* [Dataset entries]:
* * *

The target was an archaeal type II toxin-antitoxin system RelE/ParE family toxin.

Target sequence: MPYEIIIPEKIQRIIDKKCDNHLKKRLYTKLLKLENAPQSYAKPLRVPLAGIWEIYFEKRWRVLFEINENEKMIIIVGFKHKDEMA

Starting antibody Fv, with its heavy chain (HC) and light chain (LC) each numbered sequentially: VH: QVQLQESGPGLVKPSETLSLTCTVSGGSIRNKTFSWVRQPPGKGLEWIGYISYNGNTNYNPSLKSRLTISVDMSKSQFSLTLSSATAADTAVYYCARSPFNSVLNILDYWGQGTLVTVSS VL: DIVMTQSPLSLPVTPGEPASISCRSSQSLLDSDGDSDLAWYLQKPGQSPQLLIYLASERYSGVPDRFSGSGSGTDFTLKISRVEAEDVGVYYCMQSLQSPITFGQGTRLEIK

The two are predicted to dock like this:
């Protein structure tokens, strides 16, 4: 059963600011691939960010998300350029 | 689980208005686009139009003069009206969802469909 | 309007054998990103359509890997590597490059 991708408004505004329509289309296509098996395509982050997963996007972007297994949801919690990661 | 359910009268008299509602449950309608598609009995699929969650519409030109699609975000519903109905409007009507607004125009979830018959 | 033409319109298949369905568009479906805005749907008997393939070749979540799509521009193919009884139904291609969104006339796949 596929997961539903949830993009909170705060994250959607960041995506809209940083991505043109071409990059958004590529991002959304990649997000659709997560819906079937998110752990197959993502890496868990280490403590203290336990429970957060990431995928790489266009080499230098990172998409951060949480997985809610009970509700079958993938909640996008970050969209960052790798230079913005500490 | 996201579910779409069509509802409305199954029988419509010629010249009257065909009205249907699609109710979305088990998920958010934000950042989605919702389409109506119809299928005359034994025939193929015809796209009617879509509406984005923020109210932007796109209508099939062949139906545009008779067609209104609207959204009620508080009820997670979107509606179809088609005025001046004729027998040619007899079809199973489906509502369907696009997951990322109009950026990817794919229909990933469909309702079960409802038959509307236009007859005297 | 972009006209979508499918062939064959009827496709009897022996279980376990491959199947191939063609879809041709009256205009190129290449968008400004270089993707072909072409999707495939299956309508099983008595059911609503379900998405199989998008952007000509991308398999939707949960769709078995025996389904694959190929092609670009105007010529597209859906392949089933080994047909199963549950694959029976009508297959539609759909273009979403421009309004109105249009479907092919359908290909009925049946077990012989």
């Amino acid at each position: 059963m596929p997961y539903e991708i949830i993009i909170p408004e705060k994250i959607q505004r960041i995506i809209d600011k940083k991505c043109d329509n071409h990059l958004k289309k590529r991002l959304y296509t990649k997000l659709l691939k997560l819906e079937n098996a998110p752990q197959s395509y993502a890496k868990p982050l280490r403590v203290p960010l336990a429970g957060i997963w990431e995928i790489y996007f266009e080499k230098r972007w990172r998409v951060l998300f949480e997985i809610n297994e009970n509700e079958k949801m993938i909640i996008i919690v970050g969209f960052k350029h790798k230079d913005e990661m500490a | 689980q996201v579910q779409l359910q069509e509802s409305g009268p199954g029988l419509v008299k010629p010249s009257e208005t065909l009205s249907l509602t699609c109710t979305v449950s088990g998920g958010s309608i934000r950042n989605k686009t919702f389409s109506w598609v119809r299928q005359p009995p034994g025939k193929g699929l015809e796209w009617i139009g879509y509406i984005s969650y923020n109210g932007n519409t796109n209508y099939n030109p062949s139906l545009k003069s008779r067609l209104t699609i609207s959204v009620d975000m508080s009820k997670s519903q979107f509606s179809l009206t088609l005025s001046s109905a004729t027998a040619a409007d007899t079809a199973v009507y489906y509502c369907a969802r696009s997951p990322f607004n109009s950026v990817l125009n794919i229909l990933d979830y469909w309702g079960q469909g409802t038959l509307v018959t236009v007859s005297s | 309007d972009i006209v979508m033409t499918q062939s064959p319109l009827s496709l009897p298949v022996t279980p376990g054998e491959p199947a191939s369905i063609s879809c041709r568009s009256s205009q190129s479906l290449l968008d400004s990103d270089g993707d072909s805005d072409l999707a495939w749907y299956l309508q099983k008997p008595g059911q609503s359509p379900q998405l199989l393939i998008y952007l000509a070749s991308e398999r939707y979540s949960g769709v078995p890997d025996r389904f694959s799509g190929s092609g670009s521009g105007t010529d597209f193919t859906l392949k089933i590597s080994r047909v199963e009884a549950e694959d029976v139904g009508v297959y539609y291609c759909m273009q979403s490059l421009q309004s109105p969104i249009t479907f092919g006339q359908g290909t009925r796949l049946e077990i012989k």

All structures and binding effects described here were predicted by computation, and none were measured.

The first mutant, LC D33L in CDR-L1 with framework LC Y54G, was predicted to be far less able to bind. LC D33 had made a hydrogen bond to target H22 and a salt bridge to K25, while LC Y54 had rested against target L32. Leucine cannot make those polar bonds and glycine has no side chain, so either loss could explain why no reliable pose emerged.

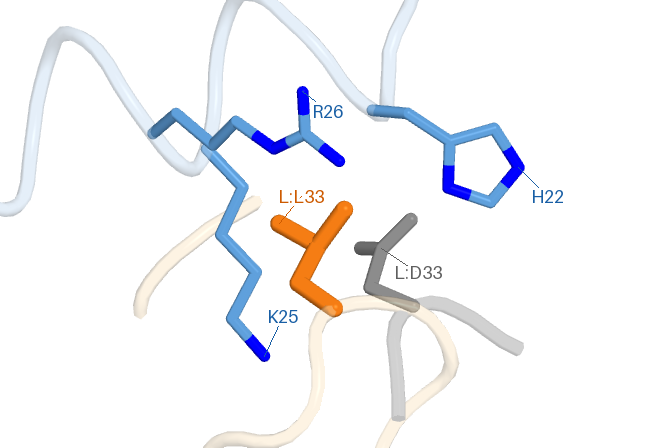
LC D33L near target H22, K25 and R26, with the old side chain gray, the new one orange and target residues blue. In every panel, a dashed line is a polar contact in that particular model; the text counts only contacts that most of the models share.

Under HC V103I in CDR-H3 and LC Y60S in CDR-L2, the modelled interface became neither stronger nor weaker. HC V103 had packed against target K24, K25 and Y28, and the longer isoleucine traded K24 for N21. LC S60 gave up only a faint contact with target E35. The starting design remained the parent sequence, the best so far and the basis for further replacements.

* * *

* [PROBLEM TO SOLVE]:
List the lines of the entries that include "chain".

* [RESULT OF THIS EXERCISE]:
Starting antibody Fv, with its heavy chain (HC) and light chain (LC) each numbered sequentially: VH: QVQLQESGPGLVKPSETLSLTCTVSGGSIRNKTFSWVRQPPGKGLEWIGYISYNGNTNYNPSLKSRLTISVDMSKSQFSLTLSSATAADTAVYYCARSPFNSVLNILDYWGQGTLVTVSS VL: DIVMTQSPLSLPVTPGEPASISCRSSQSLLDSDGDSDLAWYLQKPGQSPQLLIYLASERYSGVPDRFSGSGSGTDFTLKISRVEAEDVGVYYCMQSLQSPITFGQGTRLEIK
The first mutant, LC D33L in CDR-L1 with framework LC Y54G, was predicted to be far less able to bind. LC D33 had made a hydrogen bond to target H22 and a salt bridge to K25, while LC Y54 had rested against target L32. Leucine cannot make those polar bonds and glycine has no side chain, so either loss could explain why no reliable pose emerged.
LC D33L near target H22, K25 and R26, with the old side chain gray, the new one orange and target residues blue. In every panel, a dashed line is a polar contact in that particular model; the text counts only contacts that most of the models share.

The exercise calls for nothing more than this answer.